In the living room an ancient sofa looked like prime real estate for dust mites and a round coffee table held several red pillar candles with hard wax drips down their sides. Dusty-looking bundles of dried herbs lay among the candles, and an open book sat on the sofa, as if the reader had simply gotten up in mid-chapter and planned to return. The rest of the room was cluttered with a lifetime’s accumulation—shelves held stacks of magazines and cheaply framed photos of children in 1940s attire. An old fashioned wooden radio had cobwebs lacing its speaker and trailing between the knobs.

Sam wandered through the room, trailing her fingers across the fringe on the shade of an old floor lamp. Then she heard a thump.

The hair on her neck rose. I’m getting too old for this.

She searched for a weapon of any kind. The floor lamp looked heavy but completely unwieldy. She edged back to the kitchen and pulled the biggest wrench, a crescent only ten inches long, from her tool kit.

“Hello?” she called out.

The thump came a tiny bit louder this time.

“Hello? USDA caretaker. Anyone here?” She tiptoed into the hallway, her steps silent on the worn saltillo tile.

This time she swore she heard a moan. No way this could be a good thing. She should call 911, she thought, even as she reached out to the first closed bedroom door and turned the knob.

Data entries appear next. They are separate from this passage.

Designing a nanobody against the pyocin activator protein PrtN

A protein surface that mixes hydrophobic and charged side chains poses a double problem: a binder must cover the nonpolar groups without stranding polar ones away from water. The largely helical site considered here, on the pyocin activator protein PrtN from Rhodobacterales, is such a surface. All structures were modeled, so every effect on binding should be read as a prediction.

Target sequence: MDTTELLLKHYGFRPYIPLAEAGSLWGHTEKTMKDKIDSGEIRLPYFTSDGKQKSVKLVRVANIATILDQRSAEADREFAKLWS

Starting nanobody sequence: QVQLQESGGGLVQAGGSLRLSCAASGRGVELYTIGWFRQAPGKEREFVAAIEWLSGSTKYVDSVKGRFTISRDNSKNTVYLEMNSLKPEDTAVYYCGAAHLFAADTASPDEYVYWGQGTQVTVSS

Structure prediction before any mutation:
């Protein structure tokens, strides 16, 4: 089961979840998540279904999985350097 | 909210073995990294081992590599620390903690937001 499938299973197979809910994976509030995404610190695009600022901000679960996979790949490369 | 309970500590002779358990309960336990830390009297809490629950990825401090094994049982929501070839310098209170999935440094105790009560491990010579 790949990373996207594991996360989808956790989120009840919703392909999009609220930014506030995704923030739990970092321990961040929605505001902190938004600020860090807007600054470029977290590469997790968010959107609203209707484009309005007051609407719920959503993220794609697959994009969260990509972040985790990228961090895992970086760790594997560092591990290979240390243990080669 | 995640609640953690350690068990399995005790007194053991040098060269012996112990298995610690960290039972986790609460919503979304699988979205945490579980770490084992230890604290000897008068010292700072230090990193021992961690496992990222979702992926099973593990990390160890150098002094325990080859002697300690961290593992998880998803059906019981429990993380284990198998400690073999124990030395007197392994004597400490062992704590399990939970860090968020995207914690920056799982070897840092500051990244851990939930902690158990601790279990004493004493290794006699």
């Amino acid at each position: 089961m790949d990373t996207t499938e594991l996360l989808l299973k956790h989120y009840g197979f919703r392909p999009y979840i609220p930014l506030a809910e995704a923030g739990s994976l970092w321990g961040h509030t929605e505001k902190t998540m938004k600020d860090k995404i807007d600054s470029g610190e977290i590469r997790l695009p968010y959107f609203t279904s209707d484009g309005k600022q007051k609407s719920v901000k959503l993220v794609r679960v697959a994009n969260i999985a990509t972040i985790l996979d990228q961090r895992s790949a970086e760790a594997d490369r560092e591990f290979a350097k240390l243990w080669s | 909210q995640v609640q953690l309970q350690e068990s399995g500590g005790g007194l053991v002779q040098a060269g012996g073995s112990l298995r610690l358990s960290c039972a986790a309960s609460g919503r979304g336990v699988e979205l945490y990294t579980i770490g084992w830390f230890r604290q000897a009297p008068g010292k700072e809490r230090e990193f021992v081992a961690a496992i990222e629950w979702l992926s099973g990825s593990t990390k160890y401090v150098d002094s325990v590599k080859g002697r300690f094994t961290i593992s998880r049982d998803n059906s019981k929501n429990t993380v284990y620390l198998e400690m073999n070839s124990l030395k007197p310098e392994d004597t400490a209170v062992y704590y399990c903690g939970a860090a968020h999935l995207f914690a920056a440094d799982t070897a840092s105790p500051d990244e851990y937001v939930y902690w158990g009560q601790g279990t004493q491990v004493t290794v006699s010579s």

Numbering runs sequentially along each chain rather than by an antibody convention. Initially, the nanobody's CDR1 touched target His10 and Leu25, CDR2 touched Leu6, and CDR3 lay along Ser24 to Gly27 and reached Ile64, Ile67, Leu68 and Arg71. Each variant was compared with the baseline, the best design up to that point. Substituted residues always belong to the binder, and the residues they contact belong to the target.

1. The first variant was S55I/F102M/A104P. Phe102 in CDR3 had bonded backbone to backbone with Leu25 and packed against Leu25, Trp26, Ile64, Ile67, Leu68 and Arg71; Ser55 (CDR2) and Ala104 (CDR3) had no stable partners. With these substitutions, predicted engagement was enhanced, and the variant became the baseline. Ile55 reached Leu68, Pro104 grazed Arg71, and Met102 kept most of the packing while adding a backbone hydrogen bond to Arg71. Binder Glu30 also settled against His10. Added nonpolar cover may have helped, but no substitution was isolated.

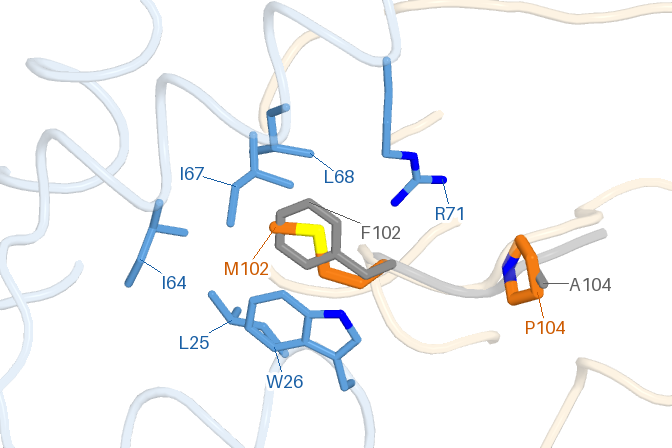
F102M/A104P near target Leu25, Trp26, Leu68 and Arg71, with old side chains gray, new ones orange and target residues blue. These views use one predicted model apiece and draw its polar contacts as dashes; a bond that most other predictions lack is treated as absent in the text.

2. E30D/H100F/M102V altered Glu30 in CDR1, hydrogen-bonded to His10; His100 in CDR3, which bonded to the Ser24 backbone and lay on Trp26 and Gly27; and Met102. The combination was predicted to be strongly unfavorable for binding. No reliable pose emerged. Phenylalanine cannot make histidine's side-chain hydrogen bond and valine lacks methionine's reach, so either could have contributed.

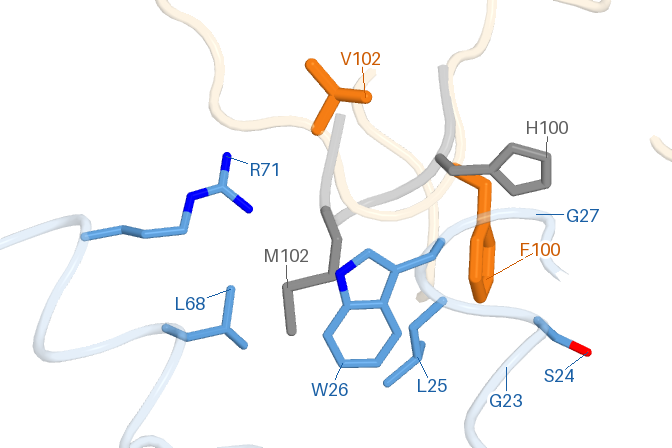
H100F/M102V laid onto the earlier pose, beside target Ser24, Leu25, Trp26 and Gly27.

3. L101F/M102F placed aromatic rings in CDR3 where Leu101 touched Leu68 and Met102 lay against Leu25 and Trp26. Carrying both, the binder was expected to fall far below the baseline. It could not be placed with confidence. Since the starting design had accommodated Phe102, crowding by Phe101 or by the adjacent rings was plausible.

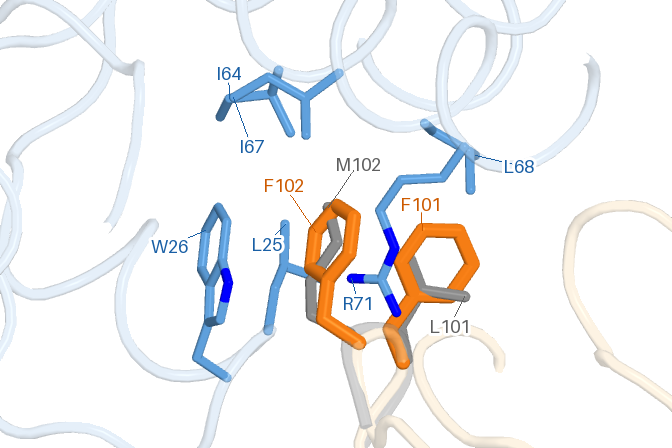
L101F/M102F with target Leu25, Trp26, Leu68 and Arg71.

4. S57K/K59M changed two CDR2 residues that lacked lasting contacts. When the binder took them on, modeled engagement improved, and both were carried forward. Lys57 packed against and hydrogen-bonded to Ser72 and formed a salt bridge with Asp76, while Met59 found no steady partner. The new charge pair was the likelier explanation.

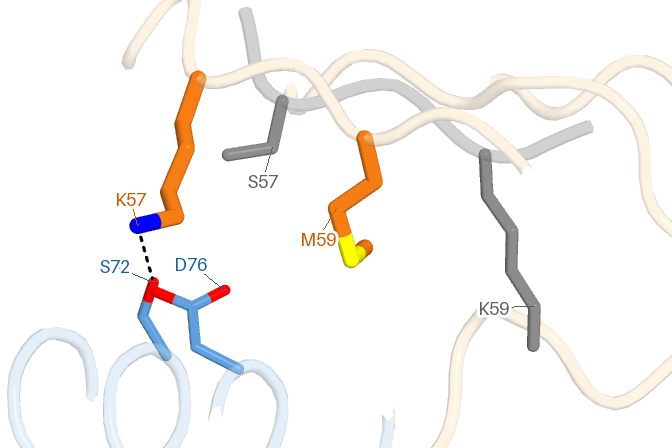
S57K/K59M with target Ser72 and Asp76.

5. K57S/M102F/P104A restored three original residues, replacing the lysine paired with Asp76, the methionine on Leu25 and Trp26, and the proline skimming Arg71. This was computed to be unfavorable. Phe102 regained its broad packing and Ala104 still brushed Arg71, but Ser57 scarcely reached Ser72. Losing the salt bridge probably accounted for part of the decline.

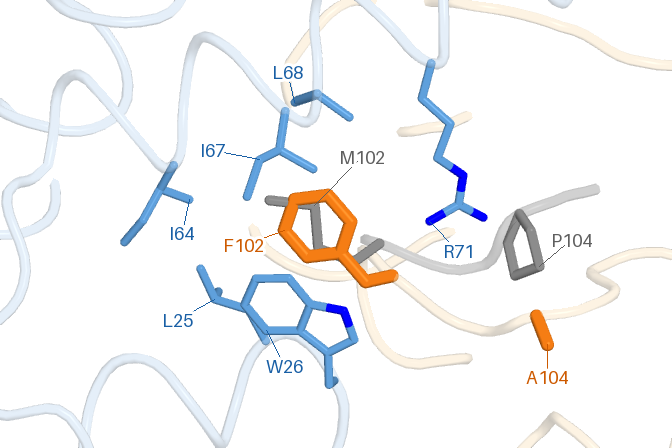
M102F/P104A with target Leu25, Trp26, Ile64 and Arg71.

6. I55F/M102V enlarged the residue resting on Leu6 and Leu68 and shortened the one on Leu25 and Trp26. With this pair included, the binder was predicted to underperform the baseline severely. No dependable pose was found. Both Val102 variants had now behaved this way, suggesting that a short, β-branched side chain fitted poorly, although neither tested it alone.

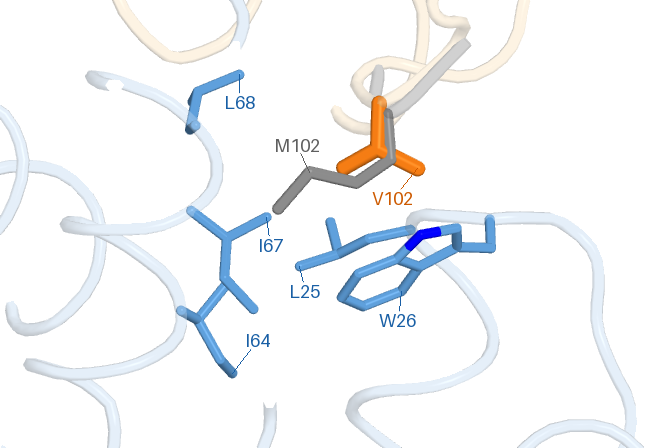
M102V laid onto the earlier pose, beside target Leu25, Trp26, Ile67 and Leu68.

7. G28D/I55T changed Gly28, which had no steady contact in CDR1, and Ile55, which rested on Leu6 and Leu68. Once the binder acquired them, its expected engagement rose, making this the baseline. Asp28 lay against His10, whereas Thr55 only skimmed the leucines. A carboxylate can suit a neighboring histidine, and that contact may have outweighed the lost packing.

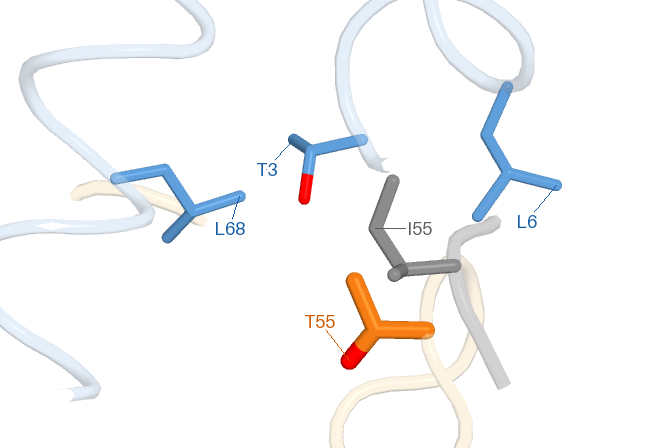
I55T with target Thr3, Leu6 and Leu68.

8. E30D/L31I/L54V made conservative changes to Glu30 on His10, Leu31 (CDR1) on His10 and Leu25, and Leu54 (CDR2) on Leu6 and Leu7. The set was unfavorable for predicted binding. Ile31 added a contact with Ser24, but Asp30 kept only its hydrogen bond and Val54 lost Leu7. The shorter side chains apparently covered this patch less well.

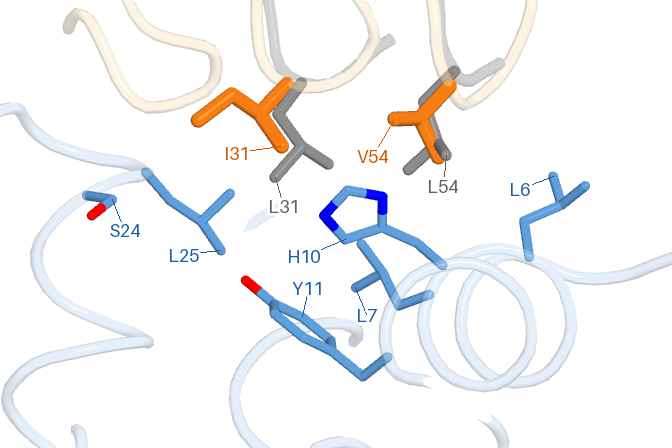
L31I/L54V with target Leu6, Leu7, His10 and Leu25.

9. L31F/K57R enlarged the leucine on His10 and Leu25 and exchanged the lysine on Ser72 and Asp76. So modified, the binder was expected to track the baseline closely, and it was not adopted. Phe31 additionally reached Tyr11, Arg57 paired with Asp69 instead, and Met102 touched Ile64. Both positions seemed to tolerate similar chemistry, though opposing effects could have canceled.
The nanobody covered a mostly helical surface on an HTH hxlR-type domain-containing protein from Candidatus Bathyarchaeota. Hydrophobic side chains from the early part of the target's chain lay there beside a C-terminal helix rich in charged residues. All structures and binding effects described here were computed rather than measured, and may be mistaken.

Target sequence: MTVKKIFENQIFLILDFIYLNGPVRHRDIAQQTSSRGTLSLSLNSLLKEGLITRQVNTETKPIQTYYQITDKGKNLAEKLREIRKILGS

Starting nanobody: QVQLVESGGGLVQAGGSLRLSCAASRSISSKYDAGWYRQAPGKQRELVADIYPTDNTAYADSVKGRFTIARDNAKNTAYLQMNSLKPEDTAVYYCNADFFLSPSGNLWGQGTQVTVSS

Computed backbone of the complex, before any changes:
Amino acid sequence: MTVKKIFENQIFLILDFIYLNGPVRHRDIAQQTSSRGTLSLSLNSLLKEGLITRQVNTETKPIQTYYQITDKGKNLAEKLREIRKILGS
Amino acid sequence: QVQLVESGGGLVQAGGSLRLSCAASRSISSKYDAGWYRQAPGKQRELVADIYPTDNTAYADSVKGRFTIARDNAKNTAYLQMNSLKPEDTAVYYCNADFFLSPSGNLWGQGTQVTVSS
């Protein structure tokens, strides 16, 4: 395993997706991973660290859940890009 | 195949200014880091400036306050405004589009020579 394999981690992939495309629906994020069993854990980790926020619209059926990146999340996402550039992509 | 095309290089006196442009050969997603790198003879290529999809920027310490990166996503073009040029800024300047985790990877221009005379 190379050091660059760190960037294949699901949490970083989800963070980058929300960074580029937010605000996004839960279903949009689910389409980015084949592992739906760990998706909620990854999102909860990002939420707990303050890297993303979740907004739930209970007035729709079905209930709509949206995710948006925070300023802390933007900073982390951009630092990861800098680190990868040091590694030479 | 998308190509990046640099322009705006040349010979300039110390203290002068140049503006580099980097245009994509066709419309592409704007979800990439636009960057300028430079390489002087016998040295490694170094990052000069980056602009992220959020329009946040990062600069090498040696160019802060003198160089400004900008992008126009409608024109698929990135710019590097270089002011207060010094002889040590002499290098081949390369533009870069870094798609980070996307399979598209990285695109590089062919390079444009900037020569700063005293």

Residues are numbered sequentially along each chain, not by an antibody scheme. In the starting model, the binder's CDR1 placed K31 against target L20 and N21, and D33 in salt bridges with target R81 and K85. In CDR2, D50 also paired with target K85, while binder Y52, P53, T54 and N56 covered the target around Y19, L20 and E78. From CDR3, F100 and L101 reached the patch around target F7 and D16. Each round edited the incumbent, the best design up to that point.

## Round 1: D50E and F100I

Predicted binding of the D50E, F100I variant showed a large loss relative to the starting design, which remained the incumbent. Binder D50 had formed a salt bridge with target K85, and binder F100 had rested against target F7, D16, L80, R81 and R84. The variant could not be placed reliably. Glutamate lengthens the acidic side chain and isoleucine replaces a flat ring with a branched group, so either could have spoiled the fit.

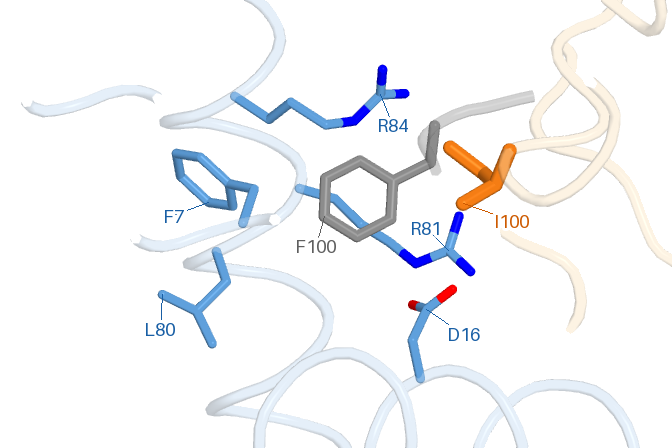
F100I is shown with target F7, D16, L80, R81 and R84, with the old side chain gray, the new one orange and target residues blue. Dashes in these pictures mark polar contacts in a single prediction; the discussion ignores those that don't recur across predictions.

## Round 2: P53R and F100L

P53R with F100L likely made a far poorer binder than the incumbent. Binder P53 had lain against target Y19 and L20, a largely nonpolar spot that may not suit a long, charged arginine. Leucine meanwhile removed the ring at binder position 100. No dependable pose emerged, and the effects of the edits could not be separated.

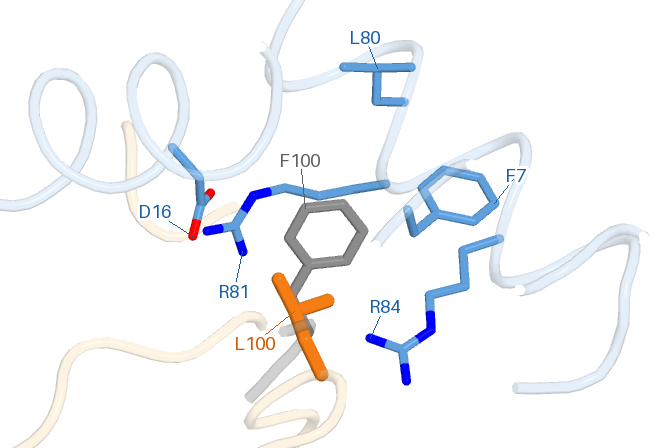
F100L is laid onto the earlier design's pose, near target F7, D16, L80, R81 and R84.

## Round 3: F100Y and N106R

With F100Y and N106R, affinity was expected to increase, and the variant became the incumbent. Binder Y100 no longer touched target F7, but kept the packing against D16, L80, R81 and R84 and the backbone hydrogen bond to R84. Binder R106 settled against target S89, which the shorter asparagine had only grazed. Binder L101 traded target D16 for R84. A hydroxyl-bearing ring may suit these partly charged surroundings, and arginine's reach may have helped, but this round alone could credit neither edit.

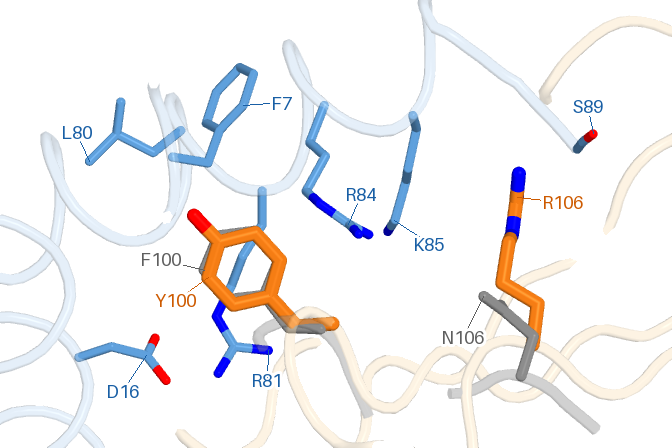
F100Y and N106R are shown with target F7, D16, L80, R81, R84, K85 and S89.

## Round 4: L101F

The smell of illness and old-person emanated from the room as soon as the door opened. Sam held her breath for a moment. The place was so dim she had a hard time finding the source of the sound. A wooden bed took up most of the space, while a high dresser on the far wall and a nightstand cluttered with bottles, drinking glasses and wadded tissues filled the rest of the space. Crumpled blankets created waves on the surface of the bed and it took her a moment to realize that a tiny, shriveled woman lay under them.